(Stored entries)

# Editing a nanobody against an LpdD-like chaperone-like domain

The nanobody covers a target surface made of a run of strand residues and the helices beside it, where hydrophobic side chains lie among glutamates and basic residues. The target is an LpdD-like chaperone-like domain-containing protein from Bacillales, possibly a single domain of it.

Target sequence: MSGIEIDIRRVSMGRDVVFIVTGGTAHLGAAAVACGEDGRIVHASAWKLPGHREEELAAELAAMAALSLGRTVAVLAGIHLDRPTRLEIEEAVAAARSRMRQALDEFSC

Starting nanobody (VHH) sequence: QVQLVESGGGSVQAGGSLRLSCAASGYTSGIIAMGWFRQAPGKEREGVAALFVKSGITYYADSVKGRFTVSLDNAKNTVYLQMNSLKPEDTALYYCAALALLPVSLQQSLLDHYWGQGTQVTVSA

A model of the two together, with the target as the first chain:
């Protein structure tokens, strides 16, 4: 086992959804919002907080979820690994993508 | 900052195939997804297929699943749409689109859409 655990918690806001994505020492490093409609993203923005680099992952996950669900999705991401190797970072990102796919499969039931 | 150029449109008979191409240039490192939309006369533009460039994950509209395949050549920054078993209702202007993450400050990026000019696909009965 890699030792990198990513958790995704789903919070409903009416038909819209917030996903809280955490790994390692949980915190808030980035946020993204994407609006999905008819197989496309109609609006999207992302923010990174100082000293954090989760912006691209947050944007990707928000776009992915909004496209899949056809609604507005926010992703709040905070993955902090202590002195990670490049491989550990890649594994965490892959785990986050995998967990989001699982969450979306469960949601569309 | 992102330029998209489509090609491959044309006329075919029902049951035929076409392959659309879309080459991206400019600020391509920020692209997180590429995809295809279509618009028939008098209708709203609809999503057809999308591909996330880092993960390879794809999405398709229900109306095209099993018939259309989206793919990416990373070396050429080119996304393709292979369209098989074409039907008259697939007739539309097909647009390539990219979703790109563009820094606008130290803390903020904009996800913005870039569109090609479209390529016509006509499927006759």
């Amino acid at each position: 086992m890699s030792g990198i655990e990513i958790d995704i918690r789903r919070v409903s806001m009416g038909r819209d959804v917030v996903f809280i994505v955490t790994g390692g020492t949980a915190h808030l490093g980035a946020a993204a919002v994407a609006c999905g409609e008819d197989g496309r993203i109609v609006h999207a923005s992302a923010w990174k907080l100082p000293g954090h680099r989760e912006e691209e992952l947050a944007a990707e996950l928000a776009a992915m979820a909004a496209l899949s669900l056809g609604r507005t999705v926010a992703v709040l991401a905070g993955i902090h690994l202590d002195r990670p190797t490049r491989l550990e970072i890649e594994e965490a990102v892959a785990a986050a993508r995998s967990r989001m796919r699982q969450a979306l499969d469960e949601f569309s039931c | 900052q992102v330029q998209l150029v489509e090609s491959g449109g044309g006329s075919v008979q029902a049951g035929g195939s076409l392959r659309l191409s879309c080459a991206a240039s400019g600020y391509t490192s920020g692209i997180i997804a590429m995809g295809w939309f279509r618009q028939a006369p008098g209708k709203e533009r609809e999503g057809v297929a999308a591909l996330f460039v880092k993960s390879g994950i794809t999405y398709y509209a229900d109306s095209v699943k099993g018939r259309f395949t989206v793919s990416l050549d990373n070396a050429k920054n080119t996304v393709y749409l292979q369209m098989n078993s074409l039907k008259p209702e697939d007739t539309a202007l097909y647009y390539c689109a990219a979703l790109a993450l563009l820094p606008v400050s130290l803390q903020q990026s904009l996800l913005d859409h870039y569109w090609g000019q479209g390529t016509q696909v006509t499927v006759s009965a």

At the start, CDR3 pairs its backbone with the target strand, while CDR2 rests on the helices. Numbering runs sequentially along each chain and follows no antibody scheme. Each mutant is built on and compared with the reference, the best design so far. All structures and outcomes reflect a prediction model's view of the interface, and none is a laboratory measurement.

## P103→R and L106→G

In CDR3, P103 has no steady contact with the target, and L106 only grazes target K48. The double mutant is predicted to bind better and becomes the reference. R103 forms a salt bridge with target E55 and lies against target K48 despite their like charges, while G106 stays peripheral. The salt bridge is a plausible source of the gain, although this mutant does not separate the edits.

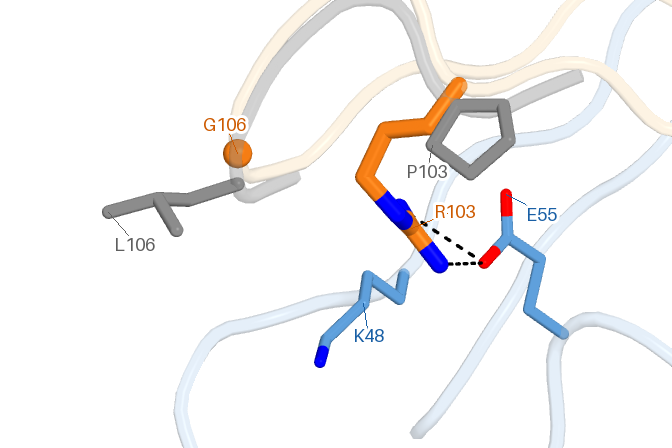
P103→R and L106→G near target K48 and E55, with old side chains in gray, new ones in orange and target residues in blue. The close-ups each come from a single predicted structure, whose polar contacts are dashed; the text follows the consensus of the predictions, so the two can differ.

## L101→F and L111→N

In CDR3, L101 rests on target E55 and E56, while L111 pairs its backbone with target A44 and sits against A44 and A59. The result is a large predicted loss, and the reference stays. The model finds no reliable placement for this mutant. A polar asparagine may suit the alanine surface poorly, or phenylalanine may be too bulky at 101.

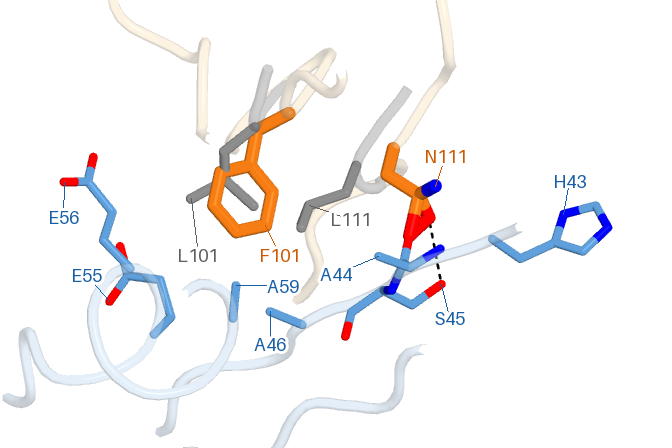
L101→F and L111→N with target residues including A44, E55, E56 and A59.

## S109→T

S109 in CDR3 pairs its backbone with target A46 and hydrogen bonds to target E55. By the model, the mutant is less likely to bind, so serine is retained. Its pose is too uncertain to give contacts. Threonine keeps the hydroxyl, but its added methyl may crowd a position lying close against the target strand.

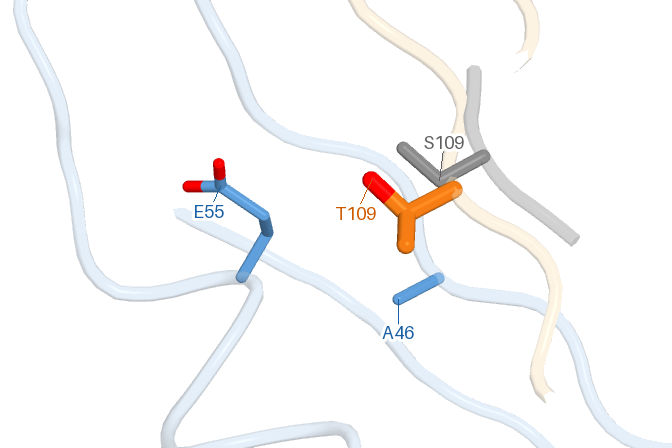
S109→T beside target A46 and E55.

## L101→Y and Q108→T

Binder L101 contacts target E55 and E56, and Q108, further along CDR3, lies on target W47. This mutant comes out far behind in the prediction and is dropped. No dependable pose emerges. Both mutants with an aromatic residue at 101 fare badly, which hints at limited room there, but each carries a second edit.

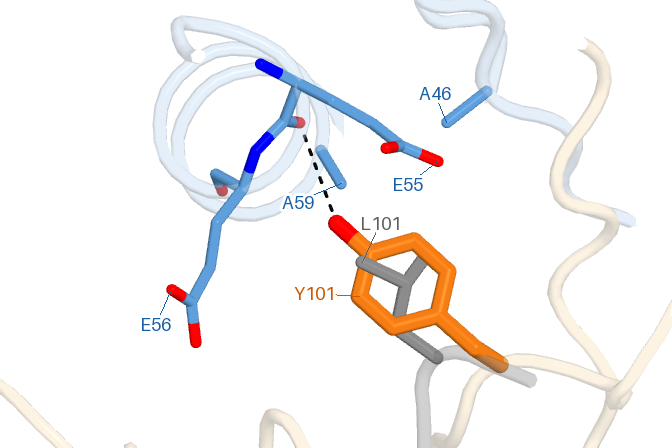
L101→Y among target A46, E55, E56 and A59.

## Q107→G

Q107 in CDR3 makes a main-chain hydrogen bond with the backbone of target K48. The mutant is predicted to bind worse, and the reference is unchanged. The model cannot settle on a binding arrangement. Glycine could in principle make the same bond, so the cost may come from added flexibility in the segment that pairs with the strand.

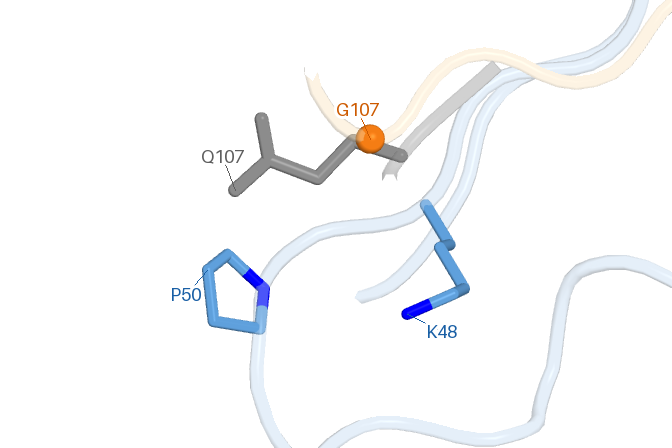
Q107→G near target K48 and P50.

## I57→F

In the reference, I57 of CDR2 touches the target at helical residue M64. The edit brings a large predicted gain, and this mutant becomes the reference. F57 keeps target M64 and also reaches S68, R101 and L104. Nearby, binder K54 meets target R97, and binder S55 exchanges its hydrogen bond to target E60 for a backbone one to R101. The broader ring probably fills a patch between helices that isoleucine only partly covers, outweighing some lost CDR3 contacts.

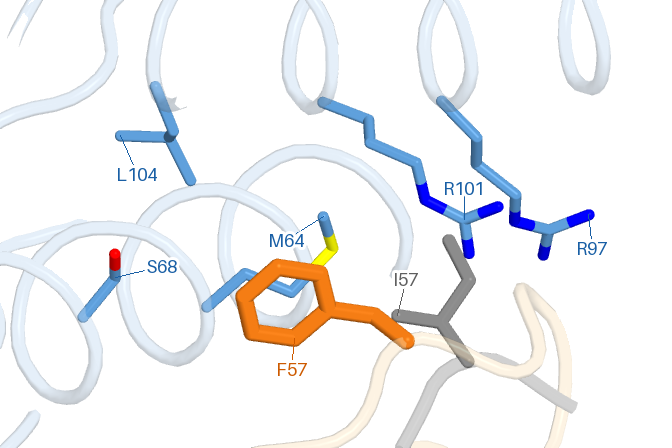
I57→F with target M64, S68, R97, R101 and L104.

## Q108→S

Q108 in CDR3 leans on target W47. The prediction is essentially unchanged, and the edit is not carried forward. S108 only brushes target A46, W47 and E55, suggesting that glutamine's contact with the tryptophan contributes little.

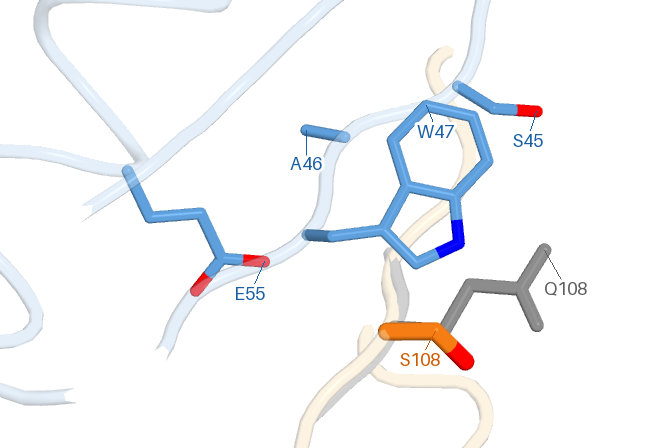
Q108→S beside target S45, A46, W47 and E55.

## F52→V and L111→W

• The task
A line belongs in the answer if it contains the word "lies"; copy every such line from the data above.

• Output below
In CDR3, P103 has no steady contact with the target, and L106 only grazes target K48. The double mutant is predicted to bind better and becomes the reference. R103 forms a salt bridge with target E55 and lies against target K48 despite their like charges, while G106 stays peripheral. The salt bridge is a plausible source of the gain, although this mutant does not separate the edits.
Binder L101 contacts target E55 and E56, and Q108, further along CDR3, lies on target W47. This mutant comes out far behind in the prediction and is dropped. No dependable pose emerges. Both mutants with an aromatic residue at 101 fare badly, which hints at limited room there, but each carries a second edit.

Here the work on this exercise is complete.